Though more archetypal horologically in form and function compared to the Monaco, the Carrera was also conceived with the ethos of motor racing at its core. And like its younger sibling, the Carrera, which was introduced in 1963, has evolved to meet the demands of modern watch collectors.

Jack Heuer, great-grandson of the company’s namesake founder, who designed the Carrera, famously stated that he chose on the name before he began to work on the watch. “It means ‘race’ and it is perfect for our brand, which has always been tied to motorsports,” he said.

Vintage poster for the Carrera Panamerica. Photo by TAG Heuer

Jack had just attended the 12 Hours motorsport endurance race in Sebring, Florida, where Heuer was supplying pocket chronographs for the timing of the event. He recalled chatting with the parents of drivers Pedro and Ricardo Rodríguez, who reminisced about the Carrera Panamericana. A rally that ran only from 1950 and 1954, it was deemed as the world’s most dangerous after taking the lives of 27 drivers during its run. Jack, though, loved the story and the sound of its name. He registered ‘Heuer Carrera’ immediately and released the watch a year later.

From the start, Jack identified legibility and ease-of-use as the Carrera’s most important virtues. The very first Heuer Carrera ticked the boxes on the checklist with a clean two-counter chronograph layout that made it clear to read and fuss-free to operate. “I also put my knowledge of industrial design and refined the watch so it would be both sporty and elegant,” added Jack.
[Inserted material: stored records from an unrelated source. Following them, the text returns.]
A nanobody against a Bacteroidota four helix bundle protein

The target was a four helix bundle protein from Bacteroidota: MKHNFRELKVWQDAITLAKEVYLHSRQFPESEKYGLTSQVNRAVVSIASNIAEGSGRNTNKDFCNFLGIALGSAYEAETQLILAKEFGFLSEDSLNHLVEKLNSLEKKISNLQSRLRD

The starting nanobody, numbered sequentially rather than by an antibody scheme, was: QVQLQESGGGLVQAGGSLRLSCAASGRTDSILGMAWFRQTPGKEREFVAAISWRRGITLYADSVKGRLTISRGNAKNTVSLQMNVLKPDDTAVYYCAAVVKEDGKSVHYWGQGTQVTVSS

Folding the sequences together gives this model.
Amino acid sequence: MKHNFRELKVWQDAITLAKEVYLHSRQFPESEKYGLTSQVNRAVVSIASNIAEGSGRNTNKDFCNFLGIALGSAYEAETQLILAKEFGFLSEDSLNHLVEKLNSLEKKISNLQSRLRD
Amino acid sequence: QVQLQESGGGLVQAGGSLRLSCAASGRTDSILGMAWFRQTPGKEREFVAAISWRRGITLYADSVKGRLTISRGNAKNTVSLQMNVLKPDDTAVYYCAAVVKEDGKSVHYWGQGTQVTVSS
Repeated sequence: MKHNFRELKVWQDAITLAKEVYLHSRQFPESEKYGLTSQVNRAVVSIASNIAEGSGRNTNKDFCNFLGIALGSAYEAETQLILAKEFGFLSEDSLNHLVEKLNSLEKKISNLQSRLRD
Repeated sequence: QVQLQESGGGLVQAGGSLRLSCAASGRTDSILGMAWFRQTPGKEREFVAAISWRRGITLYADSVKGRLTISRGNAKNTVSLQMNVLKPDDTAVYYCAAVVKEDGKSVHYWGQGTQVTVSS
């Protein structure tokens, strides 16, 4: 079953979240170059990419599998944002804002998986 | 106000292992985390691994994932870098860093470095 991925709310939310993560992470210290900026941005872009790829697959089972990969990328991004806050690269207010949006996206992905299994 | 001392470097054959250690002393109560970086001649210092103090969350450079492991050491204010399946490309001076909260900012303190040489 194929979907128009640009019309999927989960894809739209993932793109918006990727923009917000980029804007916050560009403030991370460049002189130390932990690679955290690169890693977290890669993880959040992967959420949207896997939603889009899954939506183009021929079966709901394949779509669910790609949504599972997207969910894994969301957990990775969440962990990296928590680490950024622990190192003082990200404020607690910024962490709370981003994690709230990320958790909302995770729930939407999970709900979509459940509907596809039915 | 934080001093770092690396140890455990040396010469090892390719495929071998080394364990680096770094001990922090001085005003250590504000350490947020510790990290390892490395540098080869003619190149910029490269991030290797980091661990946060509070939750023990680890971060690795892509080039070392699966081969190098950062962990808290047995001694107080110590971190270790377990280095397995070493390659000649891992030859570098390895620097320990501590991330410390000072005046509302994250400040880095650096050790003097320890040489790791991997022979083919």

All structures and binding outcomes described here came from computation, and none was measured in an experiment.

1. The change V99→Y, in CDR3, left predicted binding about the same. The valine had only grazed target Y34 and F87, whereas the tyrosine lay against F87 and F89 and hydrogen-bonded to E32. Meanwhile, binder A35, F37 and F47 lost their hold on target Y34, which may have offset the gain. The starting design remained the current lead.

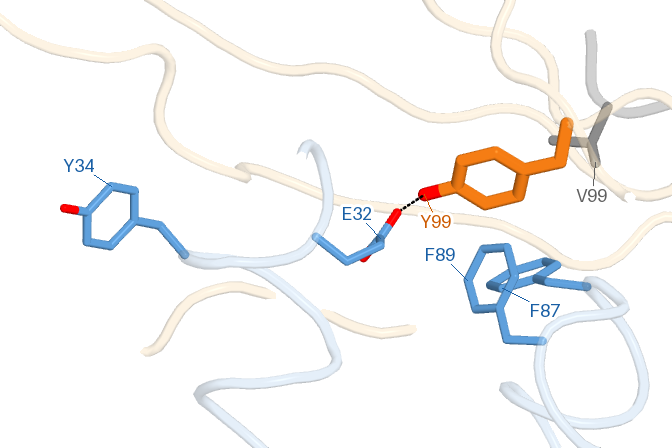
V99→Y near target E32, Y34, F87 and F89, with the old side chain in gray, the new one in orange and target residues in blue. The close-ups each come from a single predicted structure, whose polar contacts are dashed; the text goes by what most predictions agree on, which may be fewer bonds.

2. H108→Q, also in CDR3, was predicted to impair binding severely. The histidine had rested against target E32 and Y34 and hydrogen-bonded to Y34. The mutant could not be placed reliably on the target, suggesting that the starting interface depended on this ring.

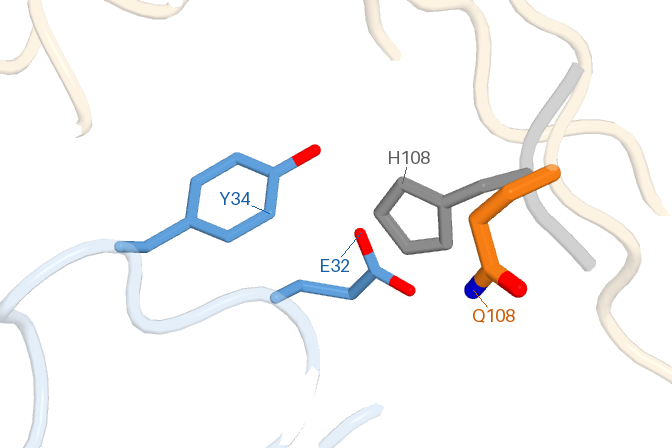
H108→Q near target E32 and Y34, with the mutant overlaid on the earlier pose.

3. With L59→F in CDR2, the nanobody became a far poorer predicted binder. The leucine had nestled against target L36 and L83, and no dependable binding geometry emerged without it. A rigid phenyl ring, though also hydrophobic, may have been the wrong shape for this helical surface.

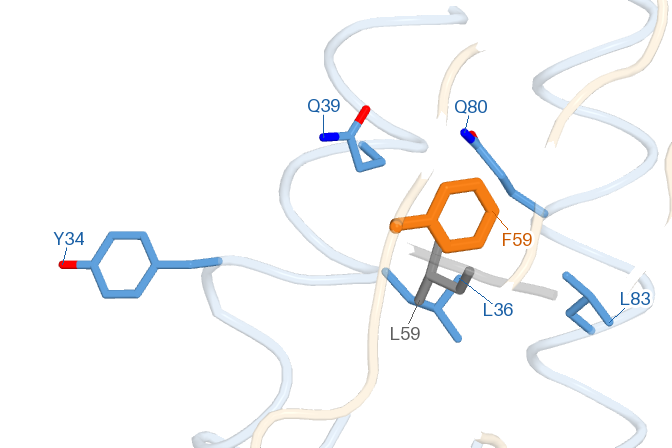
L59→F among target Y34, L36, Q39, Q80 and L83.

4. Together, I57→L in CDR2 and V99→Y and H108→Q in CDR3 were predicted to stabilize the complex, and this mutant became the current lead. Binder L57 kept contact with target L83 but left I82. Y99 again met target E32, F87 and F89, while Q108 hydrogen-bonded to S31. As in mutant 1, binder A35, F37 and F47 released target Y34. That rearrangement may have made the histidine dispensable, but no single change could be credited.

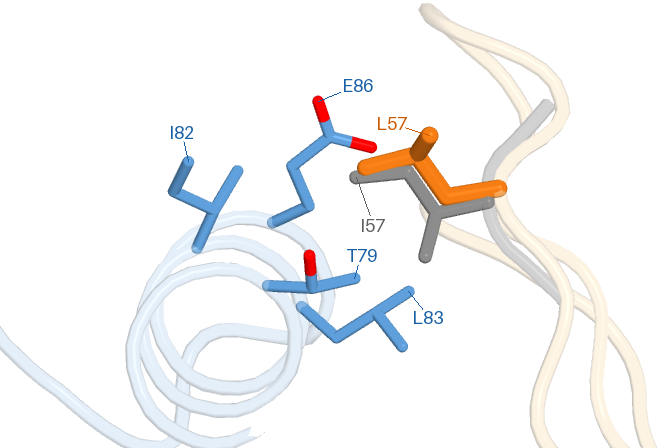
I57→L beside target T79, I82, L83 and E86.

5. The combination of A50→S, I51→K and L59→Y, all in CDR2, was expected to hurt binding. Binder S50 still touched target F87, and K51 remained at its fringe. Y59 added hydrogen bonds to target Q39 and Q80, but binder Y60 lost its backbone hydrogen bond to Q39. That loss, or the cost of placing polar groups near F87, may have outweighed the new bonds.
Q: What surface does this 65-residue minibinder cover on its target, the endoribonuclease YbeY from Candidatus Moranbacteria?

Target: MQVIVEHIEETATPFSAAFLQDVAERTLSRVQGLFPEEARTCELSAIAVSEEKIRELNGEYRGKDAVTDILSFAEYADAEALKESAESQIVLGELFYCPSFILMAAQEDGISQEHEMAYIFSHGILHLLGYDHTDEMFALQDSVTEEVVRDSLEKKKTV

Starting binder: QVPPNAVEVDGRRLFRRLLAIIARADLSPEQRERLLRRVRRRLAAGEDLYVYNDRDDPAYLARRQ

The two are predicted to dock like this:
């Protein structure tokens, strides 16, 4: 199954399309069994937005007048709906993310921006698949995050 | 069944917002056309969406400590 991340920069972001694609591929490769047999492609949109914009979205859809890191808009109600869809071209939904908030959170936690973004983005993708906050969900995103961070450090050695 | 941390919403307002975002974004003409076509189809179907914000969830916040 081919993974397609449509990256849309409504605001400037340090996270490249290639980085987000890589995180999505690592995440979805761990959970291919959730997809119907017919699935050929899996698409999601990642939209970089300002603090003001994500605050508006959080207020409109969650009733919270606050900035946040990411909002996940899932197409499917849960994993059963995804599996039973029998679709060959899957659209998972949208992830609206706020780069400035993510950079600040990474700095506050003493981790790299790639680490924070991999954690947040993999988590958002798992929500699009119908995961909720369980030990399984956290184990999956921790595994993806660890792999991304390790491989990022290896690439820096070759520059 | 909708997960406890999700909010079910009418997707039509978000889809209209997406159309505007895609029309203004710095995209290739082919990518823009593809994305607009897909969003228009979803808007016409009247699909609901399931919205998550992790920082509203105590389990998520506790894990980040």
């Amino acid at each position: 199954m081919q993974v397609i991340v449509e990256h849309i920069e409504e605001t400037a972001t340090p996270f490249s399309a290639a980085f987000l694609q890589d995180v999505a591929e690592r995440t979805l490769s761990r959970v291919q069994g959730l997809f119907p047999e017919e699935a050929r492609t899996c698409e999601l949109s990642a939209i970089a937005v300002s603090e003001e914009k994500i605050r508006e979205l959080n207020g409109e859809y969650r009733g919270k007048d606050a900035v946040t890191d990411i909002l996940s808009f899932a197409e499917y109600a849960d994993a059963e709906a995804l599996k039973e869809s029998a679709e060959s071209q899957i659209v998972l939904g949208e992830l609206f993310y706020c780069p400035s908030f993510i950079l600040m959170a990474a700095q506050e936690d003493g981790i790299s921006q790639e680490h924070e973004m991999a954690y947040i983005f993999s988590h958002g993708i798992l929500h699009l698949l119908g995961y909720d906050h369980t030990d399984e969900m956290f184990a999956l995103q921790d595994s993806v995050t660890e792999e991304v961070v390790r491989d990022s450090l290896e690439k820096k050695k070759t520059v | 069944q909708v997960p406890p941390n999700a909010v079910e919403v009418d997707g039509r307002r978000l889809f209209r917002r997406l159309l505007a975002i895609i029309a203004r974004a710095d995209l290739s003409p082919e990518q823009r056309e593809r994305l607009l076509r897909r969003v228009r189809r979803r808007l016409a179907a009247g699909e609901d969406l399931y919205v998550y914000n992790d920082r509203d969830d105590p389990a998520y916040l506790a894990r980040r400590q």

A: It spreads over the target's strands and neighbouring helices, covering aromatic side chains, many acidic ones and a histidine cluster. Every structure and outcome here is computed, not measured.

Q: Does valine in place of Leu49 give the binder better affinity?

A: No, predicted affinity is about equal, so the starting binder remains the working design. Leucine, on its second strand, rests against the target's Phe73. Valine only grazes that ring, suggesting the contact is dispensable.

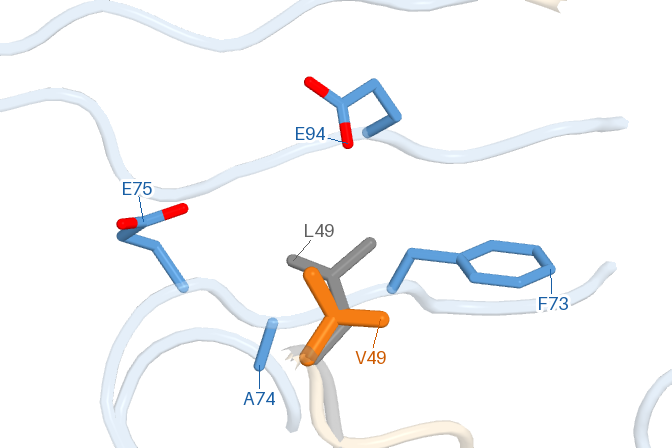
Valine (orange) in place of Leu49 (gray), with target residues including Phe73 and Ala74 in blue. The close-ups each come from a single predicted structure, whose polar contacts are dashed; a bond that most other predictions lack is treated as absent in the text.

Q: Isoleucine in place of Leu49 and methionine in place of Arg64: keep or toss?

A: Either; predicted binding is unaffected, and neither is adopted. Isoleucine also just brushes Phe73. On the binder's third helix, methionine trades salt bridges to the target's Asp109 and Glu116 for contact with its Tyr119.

Carrera 60th Anniversary Chronograph. Photo by TAG Heuer

Celebrating its 60th anniversary last year, the Carrera, while demonstrating that it has come a long way, also shows that it hasn’t strayed too far from its roots. The Carrera Chronograph clad in full-yellow gold, for instance, unapologetically reflects the collection’s stature.

Inspired by the gold-clad Carrera watches that Heuer used to gift motor racing legends like Ronnie Peterson and Niki Lauda, the watch’s regal case and dial radiate gravitas and nostalgia, while maintaining the original’s silhouette and design. This year, TAG Heuer again turns back the clock with a version that recalls a 1968 model with a pared-down and asymmetrical dial layout featuring a date window on the left and a chronograph totaliser on the right.

Vintage full-gold Carrera (left) and its modern day iteration from 2023. Photo by TAG Heuer

Jack, who had a special edition Carrera made in his honour for his 80th birthday, considers the watch his “proudest creation”. “It’s the brand’s flagship model,” he said. “The timeless style, as well as its bold and daring spirit, have been the keys to its longevity.”